- [RAW DATA]
★ ★ ★
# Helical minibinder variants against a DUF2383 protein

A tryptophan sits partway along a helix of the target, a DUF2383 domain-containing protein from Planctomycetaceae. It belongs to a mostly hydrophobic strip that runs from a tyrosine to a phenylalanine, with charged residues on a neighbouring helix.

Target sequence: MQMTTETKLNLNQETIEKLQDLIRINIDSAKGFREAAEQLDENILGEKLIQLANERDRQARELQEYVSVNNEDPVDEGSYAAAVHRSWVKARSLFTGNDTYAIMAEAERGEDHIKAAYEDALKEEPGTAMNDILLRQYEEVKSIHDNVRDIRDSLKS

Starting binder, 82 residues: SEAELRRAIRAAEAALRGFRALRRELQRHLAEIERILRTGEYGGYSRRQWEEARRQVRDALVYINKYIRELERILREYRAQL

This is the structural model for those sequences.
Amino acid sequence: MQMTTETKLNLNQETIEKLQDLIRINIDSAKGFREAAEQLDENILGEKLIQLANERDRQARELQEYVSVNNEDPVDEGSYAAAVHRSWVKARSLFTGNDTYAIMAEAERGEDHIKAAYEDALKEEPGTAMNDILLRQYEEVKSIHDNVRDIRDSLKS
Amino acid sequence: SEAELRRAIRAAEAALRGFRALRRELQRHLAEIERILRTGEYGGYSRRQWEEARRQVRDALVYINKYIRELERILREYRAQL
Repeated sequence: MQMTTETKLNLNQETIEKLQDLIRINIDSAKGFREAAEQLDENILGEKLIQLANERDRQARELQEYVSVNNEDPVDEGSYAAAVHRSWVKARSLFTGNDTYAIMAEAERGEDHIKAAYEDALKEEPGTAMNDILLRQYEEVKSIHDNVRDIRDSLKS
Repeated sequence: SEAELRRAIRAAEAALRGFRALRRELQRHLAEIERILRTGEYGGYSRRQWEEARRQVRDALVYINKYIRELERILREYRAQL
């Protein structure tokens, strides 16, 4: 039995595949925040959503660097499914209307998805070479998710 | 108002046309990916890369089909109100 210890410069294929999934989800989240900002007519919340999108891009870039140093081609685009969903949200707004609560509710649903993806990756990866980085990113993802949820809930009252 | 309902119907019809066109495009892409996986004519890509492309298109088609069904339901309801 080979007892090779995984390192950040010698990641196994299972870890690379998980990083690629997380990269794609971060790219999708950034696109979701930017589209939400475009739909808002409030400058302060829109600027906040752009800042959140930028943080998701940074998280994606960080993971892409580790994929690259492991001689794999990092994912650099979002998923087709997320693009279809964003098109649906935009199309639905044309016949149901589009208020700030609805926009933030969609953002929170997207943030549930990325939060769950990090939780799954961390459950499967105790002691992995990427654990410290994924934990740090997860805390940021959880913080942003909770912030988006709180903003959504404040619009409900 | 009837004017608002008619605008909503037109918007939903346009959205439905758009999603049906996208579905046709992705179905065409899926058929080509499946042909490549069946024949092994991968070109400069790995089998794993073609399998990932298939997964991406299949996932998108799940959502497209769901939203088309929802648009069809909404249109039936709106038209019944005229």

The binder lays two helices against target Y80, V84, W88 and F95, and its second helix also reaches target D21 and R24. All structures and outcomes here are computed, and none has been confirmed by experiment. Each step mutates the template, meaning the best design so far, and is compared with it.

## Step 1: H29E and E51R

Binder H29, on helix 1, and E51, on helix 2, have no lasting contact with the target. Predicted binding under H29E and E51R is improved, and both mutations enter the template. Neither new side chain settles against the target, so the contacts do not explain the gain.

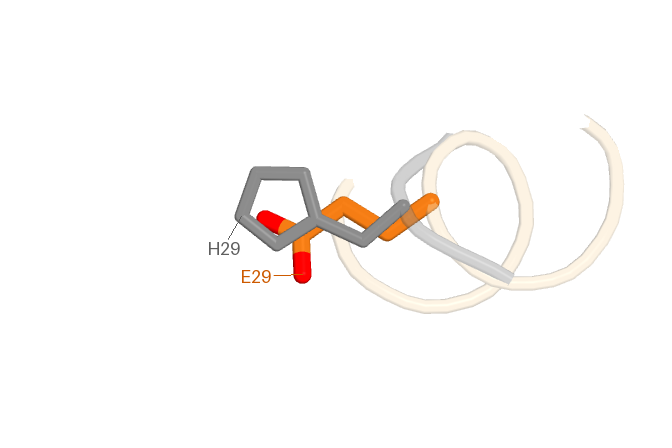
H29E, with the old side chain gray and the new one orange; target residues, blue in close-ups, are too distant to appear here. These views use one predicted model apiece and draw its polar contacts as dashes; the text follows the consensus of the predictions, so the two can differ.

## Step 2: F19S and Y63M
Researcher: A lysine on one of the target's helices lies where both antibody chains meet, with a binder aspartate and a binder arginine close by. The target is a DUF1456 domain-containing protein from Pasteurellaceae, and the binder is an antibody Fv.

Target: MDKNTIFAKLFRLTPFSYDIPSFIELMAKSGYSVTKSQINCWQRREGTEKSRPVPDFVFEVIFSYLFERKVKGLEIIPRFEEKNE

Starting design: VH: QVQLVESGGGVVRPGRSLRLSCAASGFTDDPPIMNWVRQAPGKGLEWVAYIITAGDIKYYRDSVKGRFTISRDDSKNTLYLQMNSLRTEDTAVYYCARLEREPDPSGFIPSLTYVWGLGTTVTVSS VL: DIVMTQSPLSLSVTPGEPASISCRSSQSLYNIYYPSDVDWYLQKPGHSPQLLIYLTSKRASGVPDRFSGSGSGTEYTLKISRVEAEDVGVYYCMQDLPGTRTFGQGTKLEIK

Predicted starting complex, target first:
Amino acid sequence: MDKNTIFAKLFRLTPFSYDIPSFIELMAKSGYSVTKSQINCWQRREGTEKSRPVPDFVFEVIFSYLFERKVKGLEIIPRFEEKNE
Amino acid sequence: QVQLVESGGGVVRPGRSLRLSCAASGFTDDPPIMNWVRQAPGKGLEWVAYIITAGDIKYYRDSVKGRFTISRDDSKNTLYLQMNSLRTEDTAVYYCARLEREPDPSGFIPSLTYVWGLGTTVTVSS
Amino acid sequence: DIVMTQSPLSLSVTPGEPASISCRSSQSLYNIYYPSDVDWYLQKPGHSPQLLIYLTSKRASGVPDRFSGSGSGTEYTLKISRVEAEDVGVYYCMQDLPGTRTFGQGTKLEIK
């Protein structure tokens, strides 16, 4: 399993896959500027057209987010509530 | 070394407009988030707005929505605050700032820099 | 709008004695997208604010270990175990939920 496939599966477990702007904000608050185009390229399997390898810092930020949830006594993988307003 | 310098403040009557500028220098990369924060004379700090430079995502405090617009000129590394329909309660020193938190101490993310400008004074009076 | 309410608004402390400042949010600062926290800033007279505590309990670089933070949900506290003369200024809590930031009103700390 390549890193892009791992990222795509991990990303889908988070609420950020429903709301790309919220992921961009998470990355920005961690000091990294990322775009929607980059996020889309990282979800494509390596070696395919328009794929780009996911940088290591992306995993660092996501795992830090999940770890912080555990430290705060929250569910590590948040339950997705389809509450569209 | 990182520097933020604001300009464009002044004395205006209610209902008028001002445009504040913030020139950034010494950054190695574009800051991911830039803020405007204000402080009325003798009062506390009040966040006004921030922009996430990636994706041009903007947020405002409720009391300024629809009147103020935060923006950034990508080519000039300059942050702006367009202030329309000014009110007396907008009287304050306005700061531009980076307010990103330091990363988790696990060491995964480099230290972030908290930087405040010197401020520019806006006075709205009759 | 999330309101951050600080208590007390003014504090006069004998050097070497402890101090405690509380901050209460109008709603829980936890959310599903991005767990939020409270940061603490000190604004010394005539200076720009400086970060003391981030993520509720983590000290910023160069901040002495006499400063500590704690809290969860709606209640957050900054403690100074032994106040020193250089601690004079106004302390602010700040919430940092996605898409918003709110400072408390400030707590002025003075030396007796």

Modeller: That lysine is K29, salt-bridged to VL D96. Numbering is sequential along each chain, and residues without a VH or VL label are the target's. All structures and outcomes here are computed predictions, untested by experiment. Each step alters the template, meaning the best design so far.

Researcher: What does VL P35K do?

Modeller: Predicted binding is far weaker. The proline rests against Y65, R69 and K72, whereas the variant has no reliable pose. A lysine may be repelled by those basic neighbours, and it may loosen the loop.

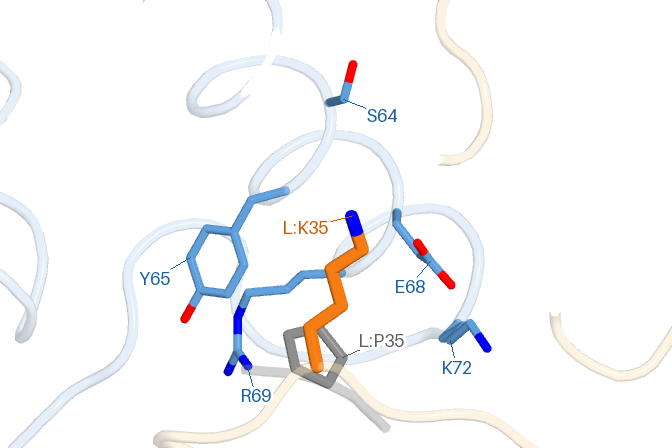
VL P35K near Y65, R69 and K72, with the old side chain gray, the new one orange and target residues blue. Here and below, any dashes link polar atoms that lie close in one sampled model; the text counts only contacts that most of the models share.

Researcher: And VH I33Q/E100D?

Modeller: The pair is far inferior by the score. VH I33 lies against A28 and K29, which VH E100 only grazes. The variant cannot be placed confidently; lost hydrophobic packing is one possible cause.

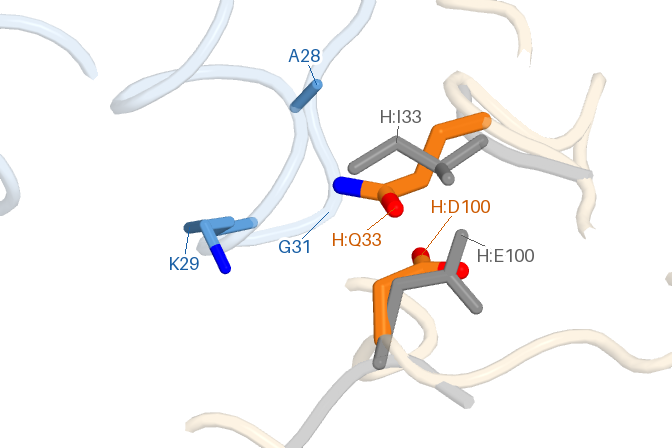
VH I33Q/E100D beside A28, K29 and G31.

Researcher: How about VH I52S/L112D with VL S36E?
★ ★ ★
- [WHAT IS BEING ASKED] Could you retype exactly, and only, the lines running from the one with "Researcher: And VH I33Q/E100D?" to the last line of the listing, while leaving any pictures out?

- [OUTPUT FOR THIS TASK]
Researcher: And VH I33Q/E100D?

Modeller: The pair is far inferior by the score. VH I33 lies against A28 and K29, which VH E100 only grazes. The variant cannot be placed confidently; lost hydrophobic packing is one possible cause.

VH I33Q/E100D beside A28, K29 and G31.

Researcher: How about VH I52S/L112D with VL S36E?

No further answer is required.